Clinically, icterus is evident, though the physical exam is typically otherwise normal. Most patients are asymptomatic with some complaining of nonspecific issues (fatigue, ab pain, weakness). Icterus may be so mild as to only become evident in the context of a trigger such as illness, pregnancy, or OCP use
Routine labs are unremarkable, including CBC and LFTs. Bilirubin usually ranges 2-5 but can be normal or very high (20-25).
Urinary coproporphyrin studies. People with DJS have 80% Copro I whereas normal people have majority Copro III.
Grossly, liver is black. Histo it’s normal though, though dense pigment composed of epinephrine metabolites in lysosomes can be seen.
“That DJ has got some dark ass beats”
Dx of DJS
Conjugated hyperbilirubinemia with a direct bilirubin fraction of at least 50% and an otherwise normal liver function panel must be present.

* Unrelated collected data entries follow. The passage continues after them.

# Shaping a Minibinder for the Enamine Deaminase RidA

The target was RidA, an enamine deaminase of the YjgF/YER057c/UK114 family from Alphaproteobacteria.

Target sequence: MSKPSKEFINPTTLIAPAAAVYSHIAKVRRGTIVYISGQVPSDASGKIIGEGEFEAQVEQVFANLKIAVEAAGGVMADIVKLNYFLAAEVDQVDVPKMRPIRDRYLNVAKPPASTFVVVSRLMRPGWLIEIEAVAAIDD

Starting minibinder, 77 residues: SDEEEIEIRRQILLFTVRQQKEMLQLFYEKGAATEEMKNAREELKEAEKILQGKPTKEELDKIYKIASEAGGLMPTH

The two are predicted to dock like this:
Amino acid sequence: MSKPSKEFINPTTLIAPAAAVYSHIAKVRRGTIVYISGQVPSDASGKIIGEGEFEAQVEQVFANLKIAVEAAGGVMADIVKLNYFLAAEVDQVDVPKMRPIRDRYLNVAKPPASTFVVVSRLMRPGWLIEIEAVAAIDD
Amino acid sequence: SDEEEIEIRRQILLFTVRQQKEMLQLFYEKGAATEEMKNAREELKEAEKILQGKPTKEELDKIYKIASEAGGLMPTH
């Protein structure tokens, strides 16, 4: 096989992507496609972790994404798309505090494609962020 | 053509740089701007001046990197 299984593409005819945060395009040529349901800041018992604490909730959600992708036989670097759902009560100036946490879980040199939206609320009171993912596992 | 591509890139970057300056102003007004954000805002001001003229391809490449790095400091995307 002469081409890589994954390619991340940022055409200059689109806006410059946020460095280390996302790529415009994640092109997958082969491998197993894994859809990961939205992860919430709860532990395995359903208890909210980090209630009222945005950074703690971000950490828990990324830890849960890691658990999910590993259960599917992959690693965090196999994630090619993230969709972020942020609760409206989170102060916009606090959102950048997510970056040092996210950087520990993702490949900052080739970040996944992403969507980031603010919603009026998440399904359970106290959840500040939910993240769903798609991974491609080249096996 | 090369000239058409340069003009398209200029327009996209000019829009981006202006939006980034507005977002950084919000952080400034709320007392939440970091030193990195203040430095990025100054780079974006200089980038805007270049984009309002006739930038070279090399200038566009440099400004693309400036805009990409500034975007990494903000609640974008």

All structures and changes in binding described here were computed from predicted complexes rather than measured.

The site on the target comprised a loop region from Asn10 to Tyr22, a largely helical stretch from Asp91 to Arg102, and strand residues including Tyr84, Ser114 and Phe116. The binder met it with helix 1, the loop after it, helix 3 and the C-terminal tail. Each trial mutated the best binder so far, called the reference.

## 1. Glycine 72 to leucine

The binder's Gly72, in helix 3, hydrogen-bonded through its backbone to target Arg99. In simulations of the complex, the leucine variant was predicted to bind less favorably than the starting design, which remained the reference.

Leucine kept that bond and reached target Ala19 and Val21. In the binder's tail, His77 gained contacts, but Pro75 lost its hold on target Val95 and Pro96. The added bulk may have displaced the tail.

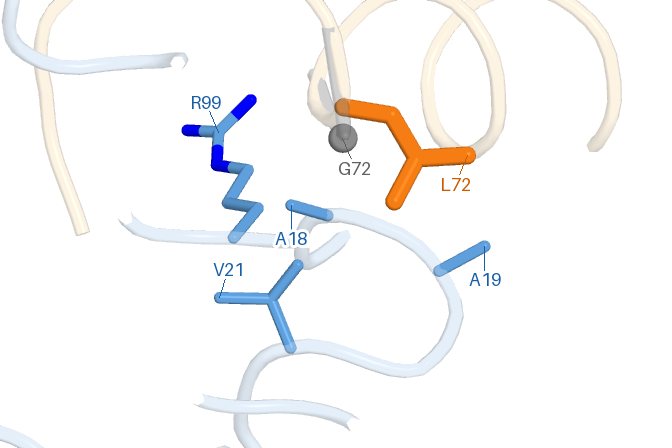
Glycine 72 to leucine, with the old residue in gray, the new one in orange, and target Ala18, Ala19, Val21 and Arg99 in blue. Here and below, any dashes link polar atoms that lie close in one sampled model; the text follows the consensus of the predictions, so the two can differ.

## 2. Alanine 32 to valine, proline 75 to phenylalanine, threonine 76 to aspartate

Confirmation can be obtained by evaluating urinary coproporphyrin for unusually high Copro I
No tx required and prognosis is great
Rotor Syndrome
Benign condition in which there is a defect of hepatic storage of conjugated bilirubin, resulting in its leakage into the plasma
Chronic and mild hyperbilirubinemia of both conjugated and unconjugated forms then develops, without any sign of hemolysis
Liver function tests are normal. Pigmented granules are not seen in hepatocytes
Gilbert’s Syndrome
Occurs in patients with no apparent liver disease who have mild unconjugated hyperbilirubinemia thought to be provoked by one of the classic triggers (fasting, stress, illness)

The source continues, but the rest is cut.